我的绘画是一种势,一种力。势是形式,是现代审美式。力是力气,有气就有力,没力就没气。一个是外在的,一个是内在的。将这两者充分结合起来,表现出雄放的艺术风格。当然,力怎样表现,不是简单化。有些人的作品看起来气势很大,也有力,其实是一种简单的描摹和堆砌,并不是一种精神状态下的真实表达。当代审美意识,常常要求你怎样表现符合时代需求。传统中也有些作品表现“力”与“势”,但与我的追求是不一样的。

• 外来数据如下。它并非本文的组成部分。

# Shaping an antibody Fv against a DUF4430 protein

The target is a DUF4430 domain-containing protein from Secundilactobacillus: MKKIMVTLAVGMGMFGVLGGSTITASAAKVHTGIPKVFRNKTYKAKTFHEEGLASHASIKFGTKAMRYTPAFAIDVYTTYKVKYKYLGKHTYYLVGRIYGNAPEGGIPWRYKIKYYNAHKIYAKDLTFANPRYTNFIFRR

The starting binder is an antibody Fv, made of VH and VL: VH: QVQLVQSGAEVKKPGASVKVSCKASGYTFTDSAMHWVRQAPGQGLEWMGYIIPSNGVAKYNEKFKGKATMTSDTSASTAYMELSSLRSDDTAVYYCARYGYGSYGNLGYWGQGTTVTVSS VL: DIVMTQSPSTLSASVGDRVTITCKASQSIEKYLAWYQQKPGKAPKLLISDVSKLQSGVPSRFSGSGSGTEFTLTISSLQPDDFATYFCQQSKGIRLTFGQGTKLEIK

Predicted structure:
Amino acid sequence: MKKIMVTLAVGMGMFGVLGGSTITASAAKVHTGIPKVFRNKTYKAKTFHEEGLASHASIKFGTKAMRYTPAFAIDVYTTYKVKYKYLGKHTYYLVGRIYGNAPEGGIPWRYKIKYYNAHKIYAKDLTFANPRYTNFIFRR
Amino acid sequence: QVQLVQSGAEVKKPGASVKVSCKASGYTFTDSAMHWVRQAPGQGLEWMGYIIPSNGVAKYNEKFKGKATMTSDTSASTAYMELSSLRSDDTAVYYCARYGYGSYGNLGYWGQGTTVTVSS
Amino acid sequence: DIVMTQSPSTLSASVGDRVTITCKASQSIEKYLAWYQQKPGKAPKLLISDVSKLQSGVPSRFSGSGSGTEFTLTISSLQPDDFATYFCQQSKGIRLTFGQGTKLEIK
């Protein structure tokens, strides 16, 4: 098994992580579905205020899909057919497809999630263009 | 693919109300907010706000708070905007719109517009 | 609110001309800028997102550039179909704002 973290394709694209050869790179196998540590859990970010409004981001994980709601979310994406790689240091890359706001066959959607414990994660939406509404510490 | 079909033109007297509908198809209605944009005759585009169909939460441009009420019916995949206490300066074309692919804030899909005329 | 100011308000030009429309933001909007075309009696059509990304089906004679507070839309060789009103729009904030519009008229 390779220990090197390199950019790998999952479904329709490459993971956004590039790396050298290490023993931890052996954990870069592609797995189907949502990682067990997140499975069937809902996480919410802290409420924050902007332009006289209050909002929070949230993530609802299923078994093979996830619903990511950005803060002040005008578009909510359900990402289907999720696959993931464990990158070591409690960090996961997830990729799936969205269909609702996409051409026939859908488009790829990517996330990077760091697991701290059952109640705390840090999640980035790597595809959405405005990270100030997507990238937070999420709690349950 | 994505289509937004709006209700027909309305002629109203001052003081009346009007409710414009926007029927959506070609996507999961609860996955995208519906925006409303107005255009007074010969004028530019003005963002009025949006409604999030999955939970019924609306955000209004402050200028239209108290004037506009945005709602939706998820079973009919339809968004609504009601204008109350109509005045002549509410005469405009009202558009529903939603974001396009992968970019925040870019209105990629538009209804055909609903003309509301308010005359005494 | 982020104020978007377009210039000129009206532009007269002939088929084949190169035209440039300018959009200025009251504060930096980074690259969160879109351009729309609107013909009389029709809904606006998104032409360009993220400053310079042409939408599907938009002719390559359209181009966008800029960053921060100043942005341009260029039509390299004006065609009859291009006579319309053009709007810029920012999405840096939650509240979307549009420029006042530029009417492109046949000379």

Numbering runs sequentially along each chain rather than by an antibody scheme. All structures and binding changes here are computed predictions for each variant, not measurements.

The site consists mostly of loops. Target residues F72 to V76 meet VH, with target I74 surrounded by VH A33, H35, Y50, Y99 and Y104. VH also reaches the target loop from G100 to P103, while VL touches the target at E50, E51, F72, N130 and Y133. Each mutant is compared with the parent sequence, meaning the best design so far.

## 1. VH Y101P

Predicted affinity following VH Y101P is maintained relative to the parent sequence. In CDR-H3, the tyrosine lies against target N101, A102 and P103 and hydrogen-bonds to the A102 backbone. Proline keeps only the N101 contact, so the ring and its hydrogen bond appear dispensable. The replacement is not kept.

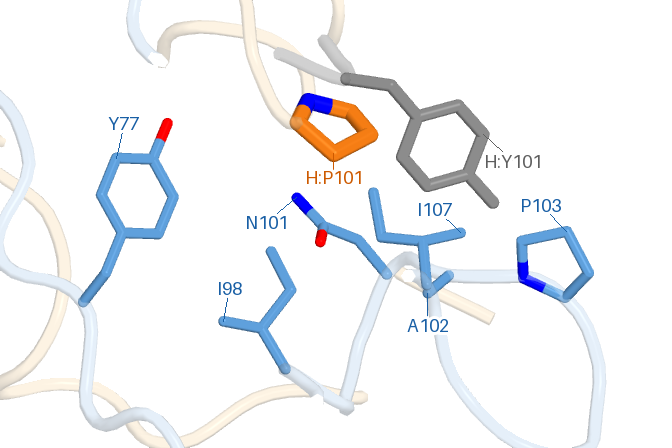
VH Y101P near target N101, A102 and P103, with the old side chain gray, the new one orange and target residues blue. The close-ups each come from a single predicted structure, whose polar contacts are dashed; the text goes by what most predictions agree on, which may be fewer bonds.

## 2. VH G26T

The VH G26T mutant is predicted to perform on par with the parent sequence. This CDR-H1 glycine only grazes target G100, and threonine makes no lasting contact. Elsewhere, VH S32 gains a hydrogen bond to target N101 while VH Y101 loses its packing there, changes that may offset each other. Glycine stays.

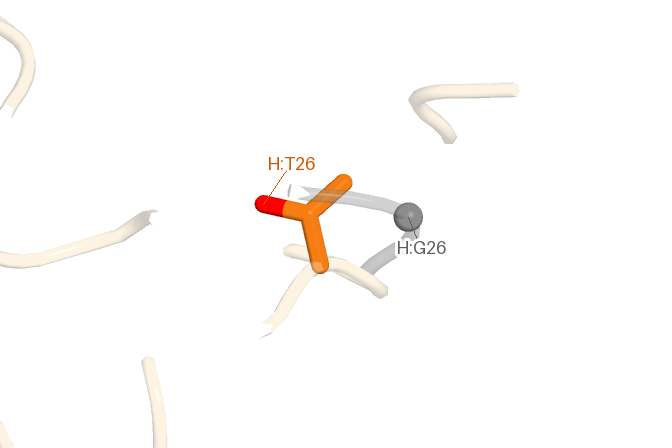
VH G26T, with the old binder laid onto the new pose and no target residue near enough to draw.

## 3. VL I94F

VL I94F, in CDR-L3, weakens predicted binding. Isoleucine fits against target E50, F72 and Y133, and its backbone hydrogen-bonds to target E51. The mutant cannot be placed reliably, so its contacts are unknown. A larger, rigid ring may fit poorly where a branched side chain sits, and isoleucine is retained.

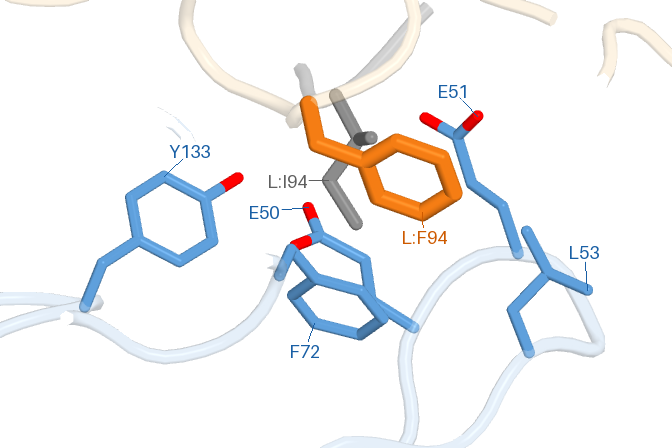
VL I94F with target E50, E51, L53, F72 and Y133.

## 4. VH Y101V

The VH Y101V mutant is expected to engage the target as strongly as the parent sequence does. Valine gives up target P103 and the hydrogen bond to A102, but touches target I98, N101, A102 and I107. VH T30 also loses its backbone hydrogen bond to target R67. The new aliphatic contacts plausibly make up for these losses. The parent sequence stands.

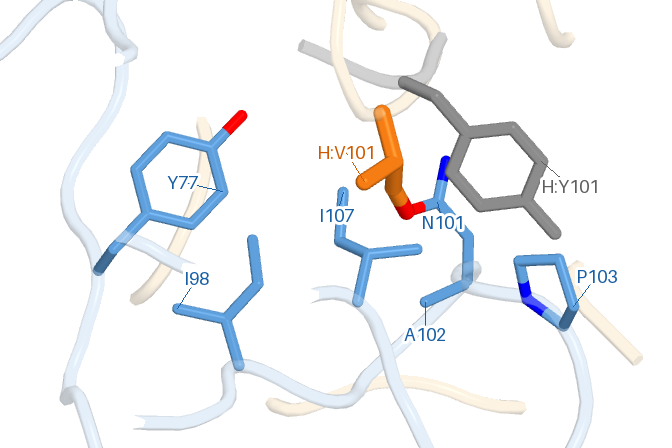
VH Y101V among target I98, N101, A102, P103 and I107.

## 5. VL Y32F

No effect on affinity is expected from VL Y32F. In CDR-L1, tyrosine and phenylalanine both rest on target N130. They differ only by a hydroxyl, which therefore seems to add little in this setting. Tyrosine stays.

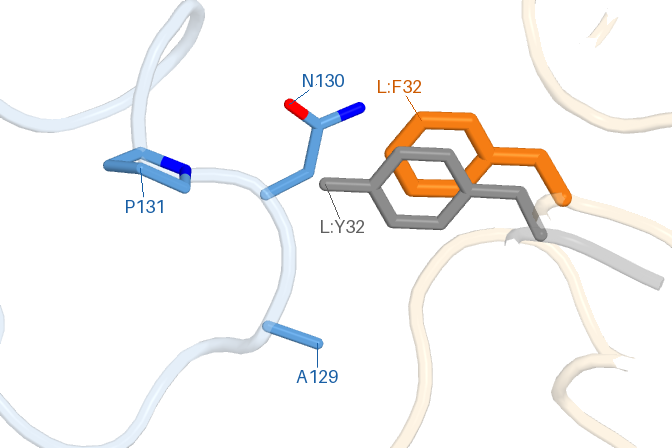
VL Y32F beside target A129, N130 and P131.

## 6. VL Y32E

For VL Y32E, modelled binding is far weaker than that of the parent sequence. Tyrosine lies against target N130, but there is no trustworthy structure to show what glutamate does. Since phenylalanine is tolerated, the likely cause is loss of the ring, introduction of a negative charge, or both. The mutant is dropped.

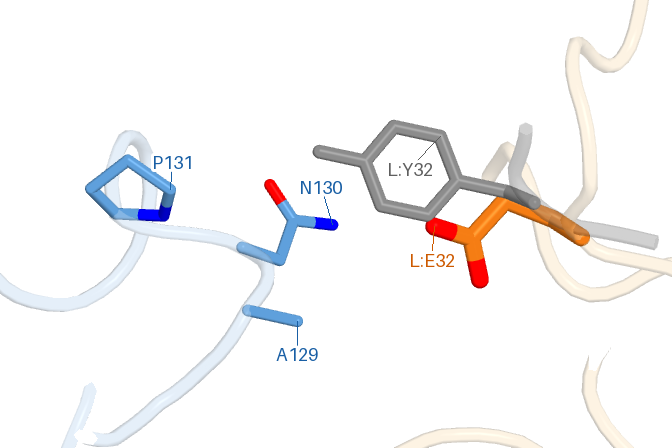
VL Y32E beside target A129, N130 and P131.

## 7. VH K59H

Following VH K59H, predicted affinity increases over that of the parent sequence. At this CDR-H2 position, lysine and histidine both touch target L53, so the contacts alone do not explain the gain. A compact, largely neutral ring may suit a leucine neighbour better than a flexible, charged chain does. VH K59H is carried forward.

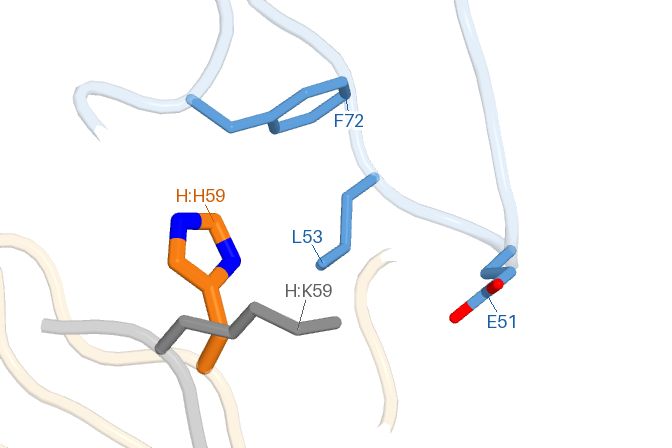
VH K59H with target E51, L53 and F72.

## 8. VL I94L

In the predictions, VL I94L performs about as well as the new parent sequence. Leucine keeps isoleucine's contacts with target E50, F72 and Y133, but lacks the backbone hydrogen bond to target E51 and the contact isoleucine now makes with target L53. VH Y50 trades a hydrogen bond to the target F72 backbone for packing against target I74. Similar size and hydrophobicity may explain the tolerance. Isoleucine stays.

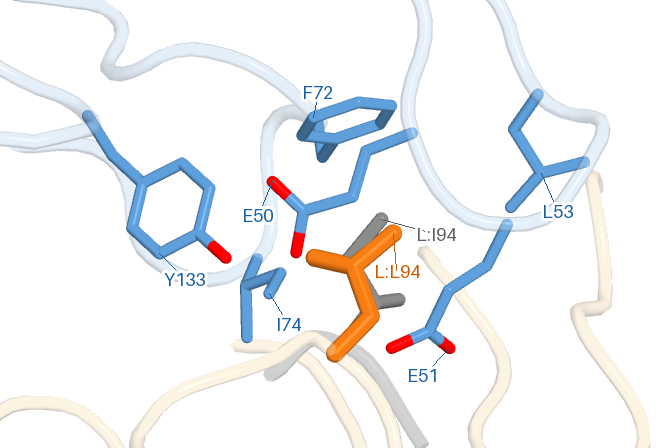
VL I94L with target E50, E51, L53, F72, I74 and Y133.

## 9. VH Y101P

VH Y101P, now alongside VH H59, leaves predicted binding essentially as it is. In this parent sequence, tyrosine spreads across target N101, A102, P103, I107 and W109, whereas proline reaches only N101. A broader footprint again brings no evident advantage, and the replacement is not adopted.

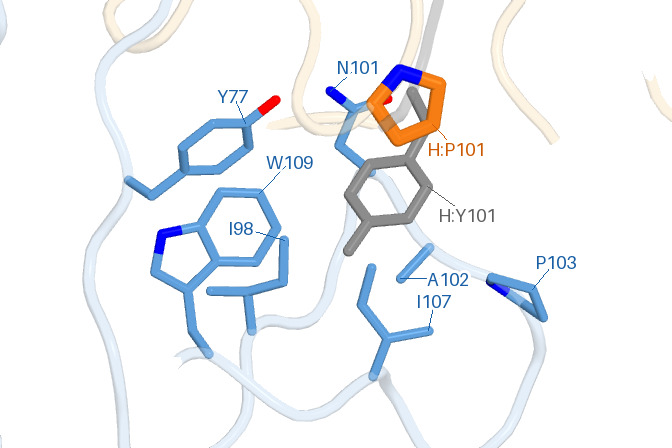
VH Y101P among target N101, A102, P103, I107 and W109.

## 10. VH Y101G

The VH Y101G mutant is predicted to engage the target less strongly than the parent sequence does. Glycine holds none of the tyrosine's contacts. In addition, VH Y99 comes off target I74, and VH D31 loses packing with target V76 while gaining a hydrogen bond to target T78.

改革开放以来,无论是美术理论还是实践,总体上片面地把中国文人画那一套变成了品评的标准,其实这不利于中国画的发展。大气、雄强的艺术作品,作为一种精神支柱,它应该是推进历史的信号。文艺作品对社会有推动作用,远胜过写几条标语。作品能够把高大、向上、阳刚、强有力的精神状态调动起来冲击人们的灵魂,对观者产生感召力。
当下,中国的政治经济呈现出前所未有的良好发展面貌,在绘画方面还没有明显强调学术倾向。我从上世纪七十年代就在思考,中国画传统(指元以后的文人画)固然好,但常常被人们惯用一些小桥流水式的那种小趣味东西,并主导着中国画的延续与发展。其实艺术的发展规律,并不应该如此。
以我法写我心
李树森:毕加索的绘画风格追求不停地变换,因为他头脑中不停地考虑出一个又一个的样式。许多画家穷其一生都搞不出一个自己的样式,更不要谈独特风格。您的画已经形成了自己的独特风格,但您还在不断地寻求突破,这一方面显示出你极强的创造力,另一方面,也体现出您的远大艺术理想。您能不能介绍一下在探索创新方面的经验。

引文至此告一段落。